Lately I've been trying to share some of the stories we hear about what organizations around the country are doing to bring home the green recovery. But organizations aren't the only movers and shakers. Sometimes people just take it on themselves, as individuals, to make something happen. That's the case with J.T. Hessert in Anchorage, Alaska. J.T. doesn't have organizational resources backing him, but that hasn't stopped him from getting the ball rolling in Anchorage.
J.T. pulled together an all-day green extravaganza on Saturday. It started with a daytime Green Fair and culminated in a Green Jobs Forum that evening. I talked to him last week, as he was ramping up for the big day.
Q. Tell me about your organization, what you guys are doing.
A. Well, It's just me, no organization.
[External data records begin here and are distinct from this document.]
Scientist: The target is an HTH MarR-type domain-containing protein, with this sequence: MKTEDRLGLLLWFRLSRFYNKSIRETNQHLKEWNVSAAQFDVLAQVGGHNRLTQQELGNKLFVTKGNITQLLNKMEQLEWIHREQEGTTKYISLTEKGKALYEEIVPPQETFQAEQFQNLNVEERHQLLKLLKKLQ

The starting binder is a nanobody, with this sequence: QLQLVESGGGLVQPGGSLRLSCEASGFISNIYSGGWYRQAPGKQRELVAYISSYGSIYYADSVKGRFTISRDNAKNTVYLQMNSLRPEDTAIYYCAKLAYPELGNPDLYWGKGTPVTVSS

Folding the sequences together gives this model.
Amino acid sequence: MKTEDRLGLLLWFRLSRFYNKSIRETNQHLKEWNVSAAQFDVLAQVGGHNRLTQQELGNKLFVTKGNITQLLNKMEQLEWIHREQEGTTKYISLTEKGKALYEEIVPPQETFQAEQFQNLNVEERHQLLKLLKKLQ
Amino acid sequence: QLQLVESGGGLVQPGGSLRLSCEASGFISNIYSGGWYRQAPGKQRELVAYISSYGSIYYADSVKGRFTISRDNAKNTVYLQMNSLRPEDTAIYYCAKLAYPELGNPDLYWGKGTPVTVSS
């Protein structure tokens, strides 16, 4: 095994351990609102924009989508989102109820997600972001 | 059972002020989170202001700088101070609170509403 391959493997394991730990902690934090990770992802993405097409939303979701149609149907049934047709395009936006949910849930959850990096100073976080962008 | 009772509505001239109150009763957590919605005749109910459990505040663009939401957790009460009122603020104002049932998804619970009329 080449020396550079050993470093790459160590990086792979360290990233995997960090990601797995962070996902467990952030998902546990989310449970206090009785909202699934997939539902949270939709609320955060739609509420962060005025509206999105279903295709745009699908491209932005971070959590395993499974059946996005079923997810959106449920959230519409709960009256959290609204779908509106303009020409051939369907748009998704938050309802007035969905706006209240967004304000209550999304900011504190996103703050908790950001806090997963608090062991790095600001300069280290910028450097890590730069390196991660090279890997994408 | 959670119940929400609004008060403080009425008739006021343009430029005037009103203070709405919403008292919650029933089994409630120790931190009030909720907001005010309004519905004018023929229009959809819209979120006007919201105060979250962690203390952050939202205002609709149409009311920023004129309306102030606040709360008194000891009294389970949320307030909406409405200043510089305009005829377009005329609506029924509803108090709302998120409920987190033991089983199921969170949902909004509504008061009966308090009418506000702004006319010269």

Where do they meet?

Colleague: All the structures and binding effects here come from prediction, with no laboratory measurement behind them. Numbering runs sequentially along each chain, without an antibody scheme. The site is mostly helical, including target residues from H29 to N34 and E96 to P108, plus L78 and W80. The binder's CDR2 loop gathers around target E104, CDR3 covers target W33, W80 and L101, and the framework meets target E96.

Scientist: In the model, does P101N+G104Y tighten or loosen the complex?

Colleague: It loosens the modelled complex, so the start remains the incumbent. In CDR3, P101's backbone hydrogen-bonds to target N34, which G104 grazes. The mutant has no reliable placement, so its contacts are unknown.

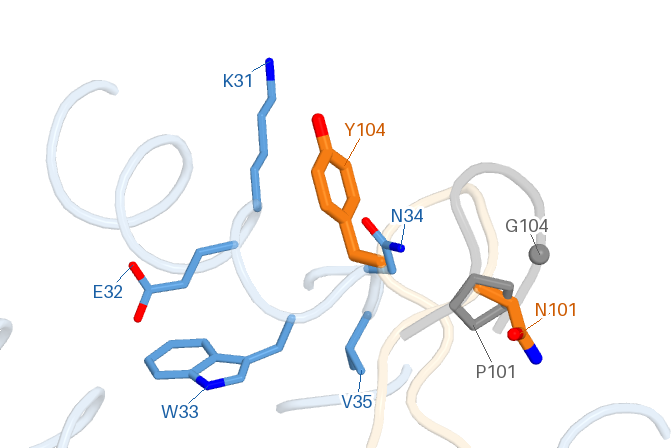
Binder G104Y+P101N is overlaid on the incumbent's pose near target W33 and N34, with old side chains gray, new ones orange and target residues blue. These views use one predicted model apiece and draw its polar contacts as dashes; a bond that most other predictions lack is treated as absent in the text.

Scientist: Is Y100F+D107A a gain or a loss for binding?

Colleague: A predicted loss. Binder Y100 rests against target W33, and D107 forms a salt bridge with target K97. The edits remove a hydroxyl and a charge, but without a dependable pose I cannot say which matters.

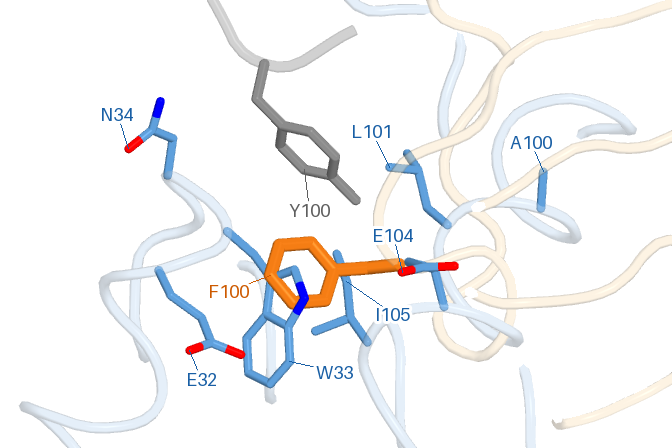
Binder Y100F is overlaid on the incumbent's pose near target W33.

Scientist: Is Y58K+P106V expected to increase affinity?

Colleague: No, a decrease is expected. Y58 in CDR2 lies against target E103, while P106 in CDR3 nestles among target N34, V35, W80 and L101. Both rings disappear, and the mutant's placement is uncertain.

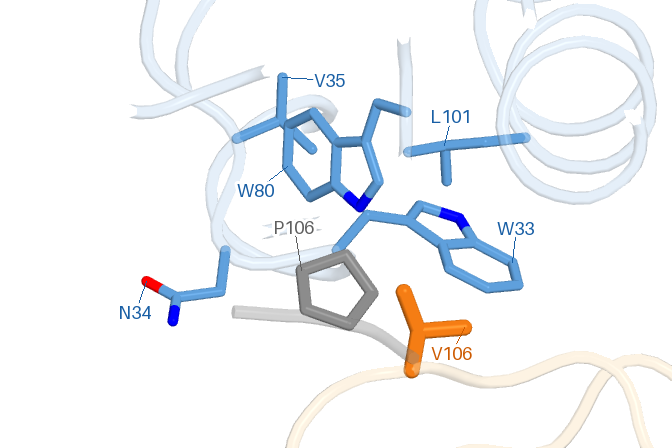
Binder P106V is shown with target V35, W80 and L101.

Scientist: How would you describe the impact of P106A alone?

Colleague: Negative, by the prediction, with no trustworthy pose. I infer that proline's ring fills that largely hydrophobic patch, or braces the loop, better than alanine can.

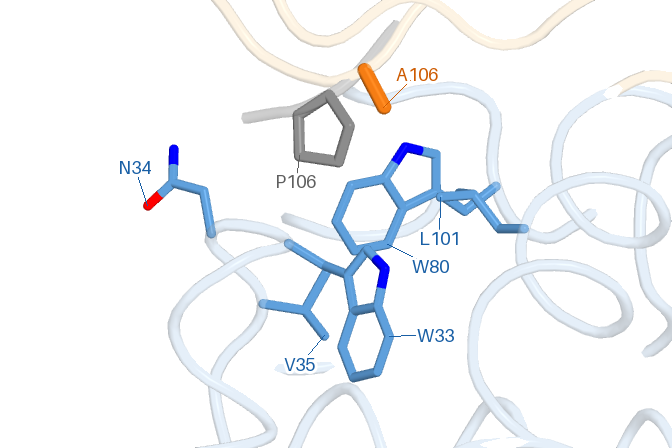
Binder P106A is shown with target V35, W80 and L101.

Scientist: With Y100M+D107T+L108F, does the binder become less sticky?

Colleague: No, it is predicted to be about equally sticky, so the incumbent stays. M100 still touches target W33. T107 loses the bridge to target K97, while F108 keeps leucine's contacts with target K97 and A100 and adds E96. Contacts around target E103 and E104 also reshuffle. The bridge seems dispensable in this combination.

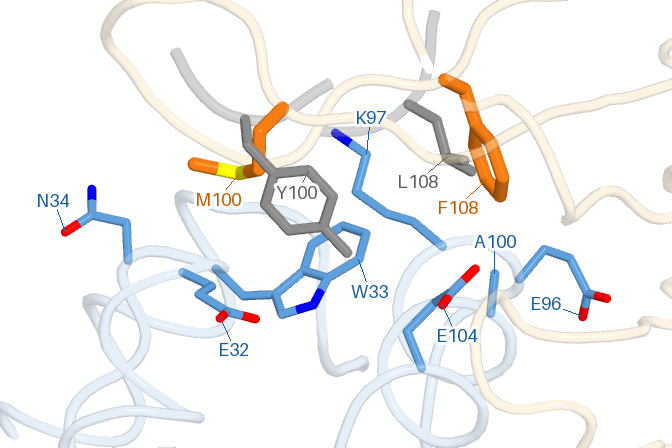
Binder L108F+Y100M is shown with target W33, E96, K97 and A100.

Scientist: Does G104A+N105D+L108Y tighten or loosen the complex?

Basically what I'm doing is trying to take the energy and buzz that's out there around "green jobs" and leverage that into reality, into real opportunity for disadvantaged youth. I'm trying to take that energy and manifest it into action.
I'm trying to bring a green jobs program for young people here to anchorage, modeled after the one that the Ella Baker Center got implemented in Oakland. I would love to see a program here that not only trained people for green jobs and helped place them in those jobs, but really provided those opportunities to disadvantaged youth, people who might not ordinarily get that chance.
Q. How are you doing this without an organization?
A. I'm talking to a lot of different organizations that have a stake in this, everything from the United Way to native tribal councils. A lot of them are interested in this, they just need someone to pull them all together, get them pointed in the same direction. That's the role I'm trying to play. I'm trying to facilitate the dialogue, to be the coordinator so that this actually happens.
Q. How is the Recovery Act impacting your efforts? How are you thinking about and relating to this influx of federal money?
A. Because I don't have an organization, I don't have access to any of that money. I can't apply for it, and I don't have the means to spend it if I could. But what I can do, and what I am doing, is pulling together organizations that ARE getting that money and trying to help them see that green jobs is the best place to invest that money.
Q. What kind of response are you getting?
A. It's been really encouraging. The acting mayor is coming to the Green Jobs Forum on Saturday. (Our mayor got elected to the U.S. Senate, so we have an acting mayor for now.) I reached out to his sustainability advisor, and the acting mayor agreed to come on Saturday and make some opening remarks about the green initiatives and opportunities in Anchorage right now.
The organizations I've been reaching out to have been really responsive, too. And not just about Saturday. They want to follow up beyond that. Like United Way may not be able to send a representative to the Forum, but they are excited about the idea and want to keep talking about how to make it work. The local Labor Council wants to follow up, too. They invited me to a meeting next Wednesday, which is very encouraging.
Q. This is all very impressive. If you could pick out one thing for other people around the country to learn from your experience, what would it be?
A. That, if you have an open mind, and dedication, and put in the work and energy, you can make things happen even without an organization behind you. You can learn a lot about the issue on your own, if you want to. And you can put it into practice. If you ave an organization, that's great. But if you don't, you can't let that stop you.